Probabilistic entailment and iterated conditionals

In this chapter we exploit the notions of conjoined and iterated conditionals. These notions are defined, in the setting of coherence, by means of suitable conditional random quantities with values in the interval [0,1]. We examine the iterated conditional (B|K)|(A|H), by showing that A|H p-entails B|K if and only if (B|K)|(A|H) = 1. Then, we show that a (p-consistent) family F = {E1|H1, E2|H2} p-entails a conditional event E3|H3 if and only if E3|H3 = 1, or (E3|H3)|QC(S) = 1 for some nonempty subset S of F, where QC(S) is the quasi conjunction of the conditional events in S. We also examine the inference rules And, Cut, Cautious Monotonicity, and Or of System P, and other well-known inference rules (Modus Ponens, Modus Tollens, and Bayes).

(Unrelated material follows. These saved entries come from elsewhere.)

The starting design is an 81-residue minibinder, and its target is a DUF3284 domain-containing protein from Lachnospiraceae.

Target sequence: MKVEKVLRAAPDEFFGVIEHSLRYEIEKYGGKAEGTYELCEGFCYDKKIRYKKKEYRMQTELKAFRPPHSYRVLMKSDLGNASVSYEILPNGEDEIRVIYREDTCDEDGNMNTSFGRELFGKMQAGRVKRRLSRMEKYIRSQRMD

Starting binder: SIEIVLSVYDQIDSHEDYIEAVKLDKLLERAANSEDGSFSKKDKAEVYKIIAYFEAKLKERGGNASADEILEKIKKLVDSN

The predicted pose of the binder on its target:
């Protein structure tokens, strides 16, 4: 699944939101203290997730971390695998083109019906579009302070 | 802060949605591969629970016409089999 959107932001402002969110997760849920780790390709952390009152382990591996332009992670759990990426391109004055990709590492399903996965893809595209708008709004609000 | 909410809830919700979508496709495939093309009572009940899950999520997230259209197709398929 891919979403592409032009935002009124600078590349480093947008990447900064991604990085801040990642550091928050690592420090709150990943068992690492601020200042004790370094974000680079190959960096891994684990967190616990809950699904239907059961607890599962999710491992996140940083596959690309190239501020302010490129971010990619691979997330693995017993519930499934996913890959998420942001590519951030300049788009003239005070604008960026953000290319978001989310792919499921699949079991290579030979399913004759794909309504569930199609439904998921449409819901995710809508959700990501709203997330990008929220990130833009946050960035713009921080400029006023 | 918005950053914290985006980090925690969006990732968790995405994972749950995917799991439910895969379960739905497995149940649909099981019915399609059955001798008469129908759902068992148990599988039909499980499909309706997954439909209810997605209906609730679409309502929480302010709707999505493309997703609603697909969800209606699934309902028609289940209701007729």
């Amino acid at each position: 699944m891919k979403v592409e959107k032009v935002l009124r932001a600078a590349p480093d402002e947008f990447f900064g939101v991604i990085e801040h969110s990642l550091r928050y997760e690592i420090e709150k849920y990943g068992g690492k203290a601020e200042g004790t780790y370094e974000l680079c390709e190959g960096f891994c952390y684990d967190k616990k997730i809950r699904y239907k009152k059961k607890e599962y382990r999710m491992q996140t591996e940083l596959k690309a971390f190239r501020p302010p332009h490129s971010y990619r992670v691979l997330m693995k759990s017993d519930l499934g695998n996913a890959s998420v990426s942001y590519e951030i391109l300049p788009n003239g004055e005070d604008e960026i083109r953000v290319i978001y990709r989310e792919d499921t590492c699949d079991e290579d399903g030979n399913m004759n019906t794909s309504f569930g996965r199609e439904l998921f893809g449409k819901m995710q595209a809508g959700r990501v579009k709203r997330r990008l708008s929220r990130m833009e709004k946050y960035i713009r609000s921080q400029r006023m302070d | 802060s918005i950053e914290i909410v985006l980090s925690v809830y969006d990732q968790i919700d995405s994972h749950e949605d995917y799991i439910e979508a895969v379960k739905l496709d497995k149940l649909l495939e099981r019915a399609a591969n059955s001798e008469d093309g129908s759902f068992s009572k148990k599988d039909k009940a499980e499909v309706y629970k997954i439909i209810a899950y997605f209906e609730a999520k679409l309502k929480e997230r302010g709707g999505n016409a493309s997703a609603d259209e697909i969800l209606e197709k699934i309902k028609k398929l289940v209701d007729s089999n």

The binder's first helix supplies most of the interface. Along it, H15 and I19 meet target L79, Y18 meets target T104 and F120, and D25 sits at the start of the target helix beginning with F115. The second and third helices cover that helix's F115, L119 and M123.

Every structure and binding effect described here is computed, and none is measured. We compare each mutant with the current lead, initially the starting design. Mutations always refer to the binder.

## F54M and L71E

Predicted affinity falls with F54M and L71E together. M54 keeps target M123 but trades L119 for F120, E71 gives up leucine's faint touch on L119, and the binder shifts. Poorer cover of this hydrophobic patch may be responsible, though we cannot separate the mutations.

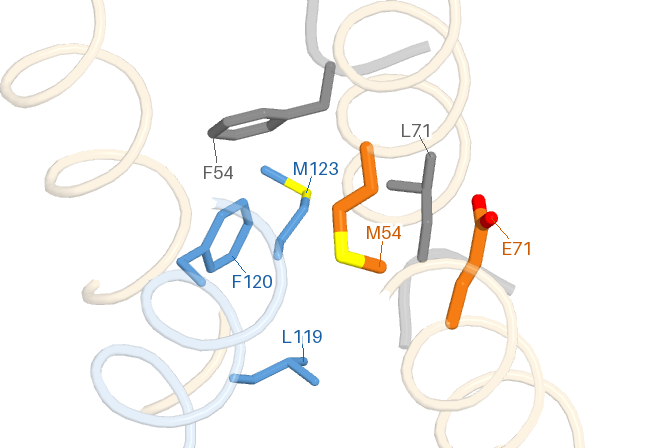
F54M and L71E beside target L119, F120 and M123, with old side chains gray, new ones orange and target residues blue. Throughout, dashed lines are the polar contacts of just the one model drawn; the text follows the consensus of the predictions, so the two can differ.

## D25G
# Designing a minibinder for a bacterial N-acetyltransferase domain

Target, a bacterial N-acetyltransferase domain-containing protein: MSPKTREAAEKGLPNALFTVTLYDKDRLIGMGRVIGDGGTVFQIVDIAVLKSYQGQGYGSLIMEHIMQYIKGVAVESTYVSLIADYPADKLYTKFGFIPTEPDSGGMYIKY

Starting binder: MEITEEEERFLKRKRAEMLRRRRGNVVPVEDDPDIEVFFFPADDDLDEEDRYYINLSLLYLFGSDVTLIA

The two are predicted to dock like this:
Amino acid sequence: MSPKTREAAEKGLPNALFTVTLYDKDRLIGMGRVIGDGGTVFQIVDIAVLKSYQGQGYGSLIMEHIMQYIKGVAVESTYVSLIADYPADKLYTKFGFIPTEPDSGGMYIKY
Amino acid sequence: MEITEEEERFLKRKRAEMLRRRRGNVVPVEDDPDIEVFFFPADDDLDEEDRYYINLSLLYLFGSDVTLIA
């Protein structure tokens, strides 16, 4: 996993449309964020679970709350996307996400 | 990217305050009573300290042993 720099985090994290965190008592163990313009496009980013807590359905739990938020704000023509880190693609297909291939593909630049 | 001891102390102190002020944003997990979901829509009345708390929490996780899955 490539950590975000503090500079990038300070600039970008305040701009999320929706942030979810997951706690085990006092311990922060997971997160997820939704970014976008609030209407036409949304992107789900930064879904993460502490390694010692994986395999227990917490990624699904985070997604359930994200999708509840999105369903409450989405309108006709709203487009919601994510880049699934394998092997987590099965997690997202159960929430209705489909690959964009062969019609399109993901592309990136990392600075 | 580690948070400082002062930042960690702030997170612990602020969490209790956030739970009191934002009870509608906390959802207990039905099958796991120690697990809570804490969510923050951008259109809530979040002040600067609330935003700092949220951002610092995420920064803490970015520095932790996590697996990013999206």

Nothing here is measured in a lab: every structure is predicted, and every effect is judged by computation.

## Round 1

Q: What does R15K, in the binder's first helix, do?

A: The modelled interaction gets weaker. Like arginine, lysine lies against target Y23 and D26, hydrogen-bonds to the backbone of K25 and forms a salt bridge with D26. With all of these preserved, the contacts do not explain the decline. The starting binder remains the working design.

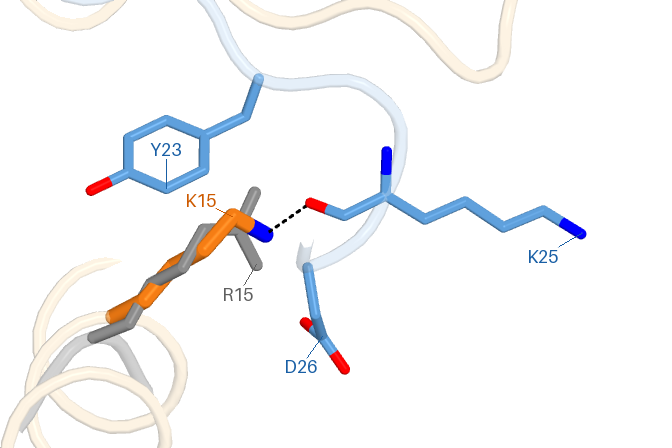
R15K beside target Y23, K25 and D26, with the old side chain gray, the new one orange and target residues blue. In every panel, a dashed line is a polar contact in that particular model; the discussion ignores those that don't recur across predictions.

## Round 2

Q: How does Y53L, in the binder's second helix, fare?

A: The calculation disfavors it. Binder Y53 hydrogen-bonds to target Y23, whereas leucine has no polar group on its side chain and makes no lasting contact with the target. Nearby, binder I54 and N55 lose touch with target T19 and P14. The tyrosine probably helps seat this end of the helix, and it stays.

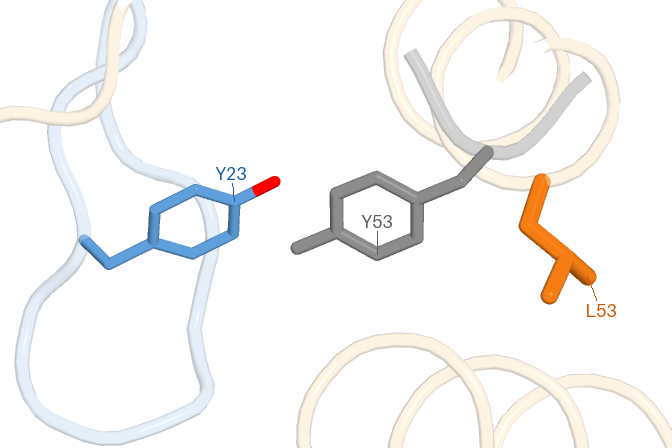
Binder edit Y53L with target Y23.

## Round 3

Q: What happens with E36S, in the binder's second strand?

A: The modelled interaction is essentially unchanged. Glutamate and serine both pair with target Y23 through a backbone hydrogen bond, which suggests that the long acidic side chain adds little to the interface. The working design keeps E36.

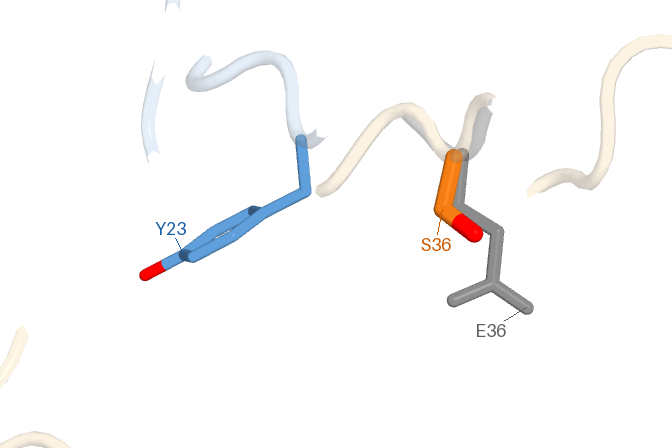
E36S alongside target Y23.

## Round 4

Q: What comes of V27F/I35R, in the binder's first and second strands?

Furthermore, we show that QC(F)|C(F) = 1, where C(F) is the conjunction of the two conditional events in F. We characterize p-entailment by showing that F p-entails E3|H3 if and only if (E3|H3)|C(F) = 1. Finally, we examine Denial of the antecedent, Affirmation of the consequent, and Transitivity where the p-entailment of E3|H3 from F does not hold, so that (E3|H3)|C(F) is not equal to 1.